In the HOMAGE trial, where people at risk of heart failure were randomized to spironolactone or control, we analysed 421 participants with available LAVi and 276 proteomic measurements (Olink) at baseline, month 1 and 9 (mean age 73 ± 6 years; women 26%; LAVi 32 ± 9 ml/m). Circulating proteins associated with LAVi were also assessed in asymptomatic individuals from a population-based cohort (STANISLAS; n = 1640; mean age 49 ± 14 years; women 51%; LAVi 23 ± 7 ml/m). In both studies, greater LAVi was significantly associated with greater left ventricular masses and volumes. In HOMAGE, after adjustment and correction for multiple testing, greater LAVi was associated with higher concentrations of matrix metallopeptidase-2 (MMP-2), insulin-like growth factor binding protein-2 (IGFBP-2) and N-terminal pro-B-type natriuretic peptide (NT-proBNP) (false discovery rates [FDR] <0.05). These associations were externally replicated in STANISLAS (all FDR <0.05). Among these biomarkers, spironolactone decreased concentrations of MMP-2 and NT-proBNP, regardless of baseline LAVi (p > 0.10). Spironolactone also significantly reduced LAVi, improved left ventricular ejection fraction, lowered E/e', blood pressure and serum procollagen type I C-terminal propeptide (PICP) concentration, a collagen synthesis marker, regardless of baseline LAVi (p > 0.10).
In individuals without heart failure, LAVi was associated with MMP-2, IGFBP-2 and NT-proBNP. Spironolactone reduced these biomarker concentrations as well as LAVi and PICP, irrespective of left atrial size.

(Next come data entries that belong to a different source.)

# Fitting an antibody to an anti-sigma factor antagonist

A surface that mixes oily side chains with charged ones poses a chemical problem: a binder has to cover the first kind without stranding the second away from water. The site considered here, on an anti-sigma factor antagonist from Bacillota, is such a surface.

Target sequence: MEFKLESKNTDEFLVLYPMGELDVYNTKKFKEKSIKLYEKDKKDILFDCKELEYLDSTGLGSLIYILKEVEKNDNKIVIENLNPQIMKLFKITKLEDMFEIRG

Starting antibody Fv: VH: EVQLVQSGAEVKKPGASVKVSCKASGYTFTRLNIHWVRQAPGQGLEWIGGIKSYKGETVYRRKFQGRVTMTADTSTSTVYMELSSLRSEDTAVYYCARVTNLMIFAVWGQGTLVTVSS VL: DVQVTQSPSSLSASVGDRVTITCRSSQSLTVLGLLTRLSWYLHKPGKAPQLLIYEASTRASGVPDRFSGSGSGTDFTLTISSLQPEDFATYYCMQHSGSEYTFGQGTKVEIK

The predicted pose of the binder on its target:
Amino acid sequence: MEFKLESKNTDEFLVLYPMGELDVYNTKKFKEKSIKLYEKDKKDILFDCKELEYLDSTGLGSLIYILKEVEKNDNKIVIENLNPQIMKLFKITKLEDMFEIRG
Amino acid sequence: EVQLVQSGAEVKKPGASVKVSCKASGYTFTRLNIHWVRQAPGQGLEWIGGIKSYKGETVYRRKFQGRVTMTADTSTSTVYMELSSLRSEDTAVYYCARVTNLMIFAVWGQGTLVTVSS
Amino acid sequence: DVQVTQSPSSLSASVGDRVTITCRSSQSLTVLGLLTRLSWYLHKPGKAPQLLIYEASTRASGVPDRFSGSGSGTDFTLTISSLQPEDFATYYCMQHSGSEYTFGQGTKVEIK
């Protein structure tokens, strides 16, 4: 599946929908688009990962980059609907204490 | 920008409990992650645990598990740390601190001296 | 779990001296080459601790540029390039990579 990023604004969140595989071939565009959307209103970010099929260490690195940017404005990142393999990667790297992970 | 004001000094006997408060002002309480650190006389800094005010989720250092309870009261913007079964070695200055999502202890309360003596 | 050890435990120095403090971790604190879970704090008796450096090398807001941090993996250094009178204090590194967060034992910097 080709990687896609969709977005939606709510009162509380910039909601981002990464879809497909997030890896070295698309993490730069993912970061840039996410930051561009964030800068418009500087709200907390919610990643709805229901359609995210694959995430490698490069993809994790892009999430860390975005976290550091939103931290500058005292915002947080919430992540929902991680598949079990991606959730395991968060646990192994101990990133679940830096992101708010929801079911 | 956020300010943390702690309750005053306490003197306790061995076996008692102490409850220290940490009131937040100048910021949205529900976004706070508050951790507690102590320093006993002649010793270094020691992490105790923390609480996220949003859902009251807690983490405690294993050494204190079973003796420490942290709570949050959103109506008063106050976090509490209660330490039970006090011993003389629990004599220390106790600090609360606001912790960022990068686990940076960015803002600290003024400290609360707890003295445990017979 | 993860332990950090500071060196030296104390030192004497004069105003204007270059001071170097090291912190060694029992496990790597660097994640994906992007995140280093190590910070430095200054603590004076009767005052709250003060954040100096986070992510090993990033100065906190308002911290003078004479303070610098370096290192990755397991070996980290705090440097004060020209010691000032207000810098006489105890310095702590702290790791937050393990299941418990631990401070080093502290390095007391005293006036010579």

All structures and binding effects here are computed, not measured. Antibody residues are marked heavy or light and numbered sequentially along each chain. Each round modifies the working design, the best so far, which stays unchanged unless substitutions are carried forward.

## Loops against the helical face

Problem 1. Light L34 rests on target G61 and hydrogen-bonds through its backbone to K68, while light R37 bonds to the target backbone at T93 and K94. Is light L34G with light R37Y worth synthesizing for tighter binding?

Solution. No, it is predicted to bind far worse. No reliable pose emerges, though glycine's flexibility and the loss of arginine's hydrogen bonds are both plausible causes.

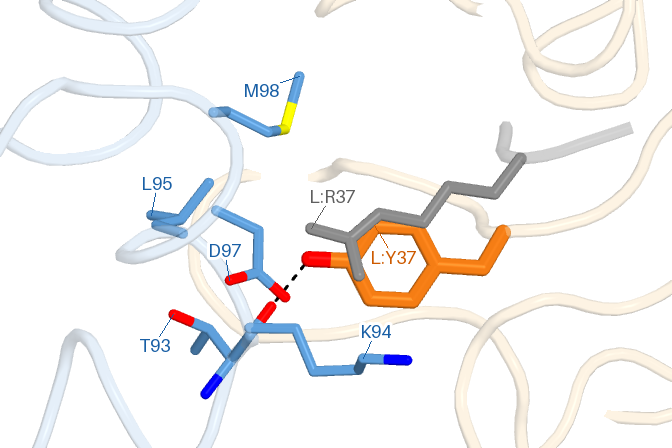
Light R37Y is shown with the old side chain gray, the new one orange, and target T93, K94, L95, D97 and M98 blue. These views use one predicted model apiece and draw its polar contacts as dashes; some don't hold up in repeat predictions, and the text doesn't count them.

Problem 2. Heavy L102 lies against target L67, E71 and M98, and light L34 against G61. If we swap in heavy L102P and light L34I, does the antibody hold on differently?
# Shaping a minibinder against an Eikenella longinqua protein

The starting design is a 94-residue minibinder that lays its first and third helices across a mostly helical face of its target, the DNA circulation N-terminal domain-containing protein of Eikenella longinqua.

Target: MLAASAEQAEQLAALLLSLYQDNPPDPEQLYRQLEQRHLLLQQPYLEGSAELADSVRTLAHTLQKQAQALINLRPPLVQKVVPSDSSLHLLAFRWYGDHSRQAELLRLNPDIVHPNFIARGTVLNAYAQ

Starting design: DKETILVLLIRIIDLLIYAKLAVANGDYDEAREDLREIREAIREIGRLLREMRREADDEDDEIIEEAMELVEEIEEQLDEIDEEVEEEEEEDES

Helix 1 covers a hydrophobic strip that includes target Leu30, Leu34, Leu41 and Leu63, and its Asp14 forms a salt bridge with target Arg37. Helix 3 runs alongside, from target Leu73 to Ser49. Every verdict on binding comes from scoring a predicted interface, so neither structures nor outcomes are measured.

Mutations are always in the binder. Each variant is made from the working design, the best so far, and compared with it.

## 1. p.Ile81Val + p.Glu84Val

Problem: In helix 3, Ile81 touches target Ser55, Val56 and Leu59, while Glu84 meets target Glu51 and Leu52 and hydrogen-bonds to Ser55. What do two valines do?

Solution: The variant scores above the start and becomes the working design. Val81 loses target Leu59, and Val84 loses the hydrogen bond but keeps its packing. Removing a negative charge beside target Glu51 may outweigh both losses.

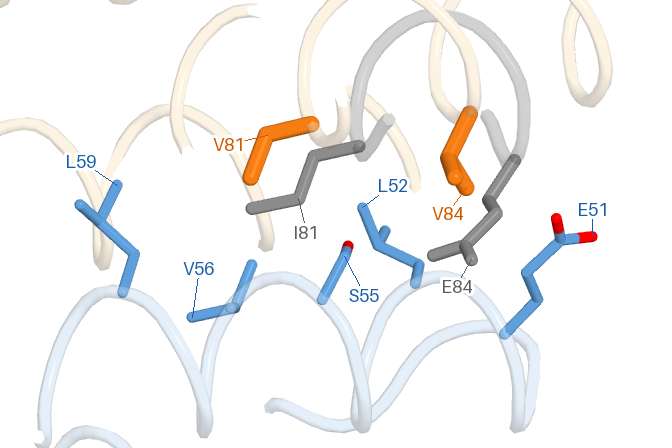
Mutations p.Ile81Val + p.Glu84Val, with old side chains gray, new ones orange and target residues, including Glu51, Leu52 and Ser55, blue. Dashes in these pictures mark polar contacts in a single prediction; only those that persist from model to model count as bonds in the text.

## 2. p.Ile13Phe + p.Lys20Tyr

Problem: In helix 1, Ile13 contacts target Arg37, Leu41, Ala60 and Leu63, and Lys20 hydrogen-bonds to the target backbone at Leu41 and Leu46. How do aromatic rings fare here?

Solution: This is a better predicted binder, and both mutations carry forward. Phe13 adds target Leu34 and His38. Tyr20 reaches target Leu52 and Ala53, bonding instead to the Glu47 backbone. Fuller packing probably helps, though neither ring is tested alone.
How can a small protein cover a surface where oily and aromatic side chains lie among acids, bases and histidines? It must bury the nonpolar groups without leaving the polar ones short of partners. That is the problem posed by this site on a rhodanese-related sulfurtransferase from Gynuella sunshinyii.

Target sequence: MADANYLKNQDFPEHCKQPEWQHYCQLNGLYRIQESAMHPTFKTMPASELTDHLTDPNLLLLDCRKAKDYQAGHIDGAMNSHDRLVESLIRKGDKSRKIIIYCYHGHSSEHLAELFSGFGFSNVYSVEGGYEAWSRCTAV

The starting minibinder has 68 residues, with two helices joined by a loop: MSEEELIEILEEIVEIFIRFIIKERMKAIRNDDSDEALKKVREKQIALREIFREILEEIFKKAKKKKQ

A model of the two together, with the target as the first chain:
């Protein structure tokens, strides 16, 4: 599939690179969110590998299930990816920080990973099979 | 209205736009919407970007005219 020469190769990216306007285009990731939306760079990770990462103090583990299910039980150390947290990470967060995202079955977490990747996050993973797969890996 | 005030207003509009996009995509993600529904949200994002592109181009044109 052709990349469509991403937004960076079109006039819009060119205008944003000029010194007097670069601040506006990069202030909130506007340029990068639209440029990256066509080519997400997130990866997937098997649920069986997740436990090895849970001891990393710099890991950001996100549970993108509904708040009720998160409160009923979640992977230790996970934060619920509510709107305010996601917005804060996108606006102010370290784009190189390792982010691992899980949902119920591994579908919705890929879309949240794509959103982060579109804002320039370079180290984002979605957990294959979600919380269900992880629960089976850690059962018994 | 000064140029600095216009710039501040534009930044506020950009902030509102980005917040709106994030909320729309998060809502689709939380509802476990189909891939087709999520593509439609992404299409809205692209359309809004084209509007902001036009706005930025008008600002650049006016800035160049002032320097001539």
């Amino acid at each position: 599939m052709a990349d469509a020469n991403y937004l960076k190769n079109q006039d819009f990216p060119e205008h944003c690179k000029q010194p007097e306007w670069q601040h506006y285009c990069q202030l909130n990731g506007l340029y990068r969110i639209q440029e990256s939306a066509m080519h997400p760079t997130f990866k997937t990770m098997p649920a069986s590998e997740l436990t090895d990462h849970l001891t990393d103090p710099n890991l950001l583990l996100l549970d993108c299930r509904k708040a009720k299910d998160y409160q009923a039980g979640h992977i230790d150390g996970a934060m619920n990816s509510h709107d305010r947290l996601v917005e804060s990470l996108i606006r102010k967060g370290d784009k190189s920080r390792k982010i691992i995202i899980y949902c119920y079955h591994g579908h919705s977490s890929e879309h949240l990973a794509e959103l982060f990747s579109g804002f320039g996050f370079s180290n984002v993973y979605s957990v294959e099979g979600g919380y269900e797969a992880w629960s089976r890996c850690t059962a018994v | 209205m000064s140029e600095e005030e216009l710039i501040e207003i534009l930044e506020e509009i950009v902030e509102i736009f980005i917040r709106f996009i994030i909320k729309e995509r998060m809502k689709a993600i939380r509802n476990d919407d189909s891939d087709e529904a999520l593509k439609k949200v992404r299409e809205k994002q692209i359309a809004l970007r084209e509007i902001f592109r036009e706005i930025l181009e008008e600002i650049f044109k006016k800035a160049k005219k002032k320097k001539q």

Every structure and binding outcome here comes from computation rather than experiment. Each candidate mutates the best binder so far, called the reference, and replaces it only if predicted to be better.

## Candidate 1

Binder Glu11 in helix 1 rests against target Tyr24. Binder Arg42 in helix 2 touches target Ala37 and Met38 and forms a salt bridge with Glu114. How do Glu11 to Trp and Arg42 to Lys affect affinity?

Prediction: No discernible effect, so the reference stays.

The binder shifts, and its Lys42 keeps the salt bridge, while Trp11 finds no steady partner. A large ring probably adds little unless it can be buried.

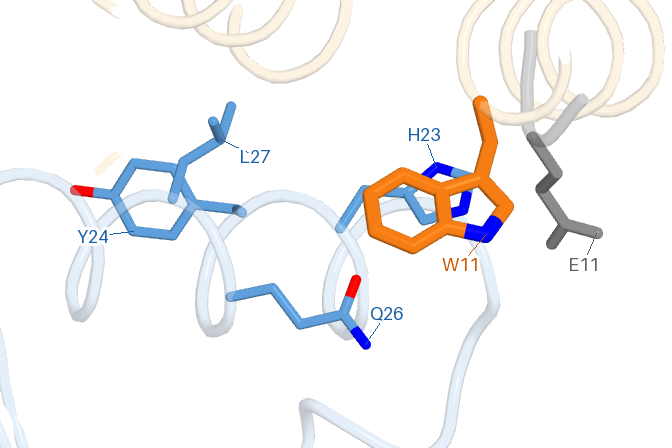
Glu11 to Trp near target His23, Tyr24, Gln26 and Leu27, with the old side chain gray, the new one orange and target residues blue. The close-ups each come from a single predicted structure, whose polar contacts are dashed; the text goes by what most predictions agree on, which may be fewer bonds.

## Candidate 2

左心室充盈压升高会增加左心房容积并导致心肌纤维化,而螺内酯可能会降低这种情况的发生。我们研究了与左心房容积指数(LAVi)相关的临床和蛋白质组学特征,以及 LAVi 是否会影响螺内酯对生物标志物表达和临床变量的反应。
在心力衰竭高危人群的 HOMAGE 试验中,我们将参与者随机分为螺内酯组或对照组,分析了基线时、第 1 个月和第 9 个月有 LAVi 数据和 276 项蛋白质组学测量数据(Olink)的 421 名参与者(平均年龄 73±6 岁;女性占 26%;LAVi 为 32±9ml/m²)。我们还在一个基于人群的队列(STANISLAS)中评估了与无症状个体的 LAVi 相关的循环蛋白(n=1640;平均年龄 49±14 岁;女性占 51%;LAVi 为 23±7ml/m²)。在这两项研究中,更大的 LAVi 与更大的左心室质量和容积显著相关。在 HOMAGE 研究中,经过调整和多重检验校正后,更大的 LAVi 与更高浓度的基质金属蛋白酶-2(MMP-2)、胰岛素样生长因子结合蛋白-2(IGFBP-2)和 N 末端 pro-B 型利钠肽(NT-proBNP)相关(错误发现率[FDR] <0.05)。这些关联在 STANISLAS 中得到了外部验证(所有 FDR<0.05)。在这些生物标志物中,螺内酯降低了 MMP-2 和 NT-proBNP 的浓度,与基线 LAVi 无关(p>0.10)。螺内酯还显著降低了 LAVi,改善了左心室射血分数,降低了 E/e'、血压和血清原胶原 I C 端前肽(PICP)浓度,这是一种胶原蛋白合成标志物,与基线 LAVi 无关(p>0.10)。
在没有心力衰竭的个体中,LAVi 与 MMP-2、IGFBP-2 和 NT-proBNP 相关。螺内酯降低了这些生物标志物的浓度以及 LAVi 和 PICP,而与左心房大小无关。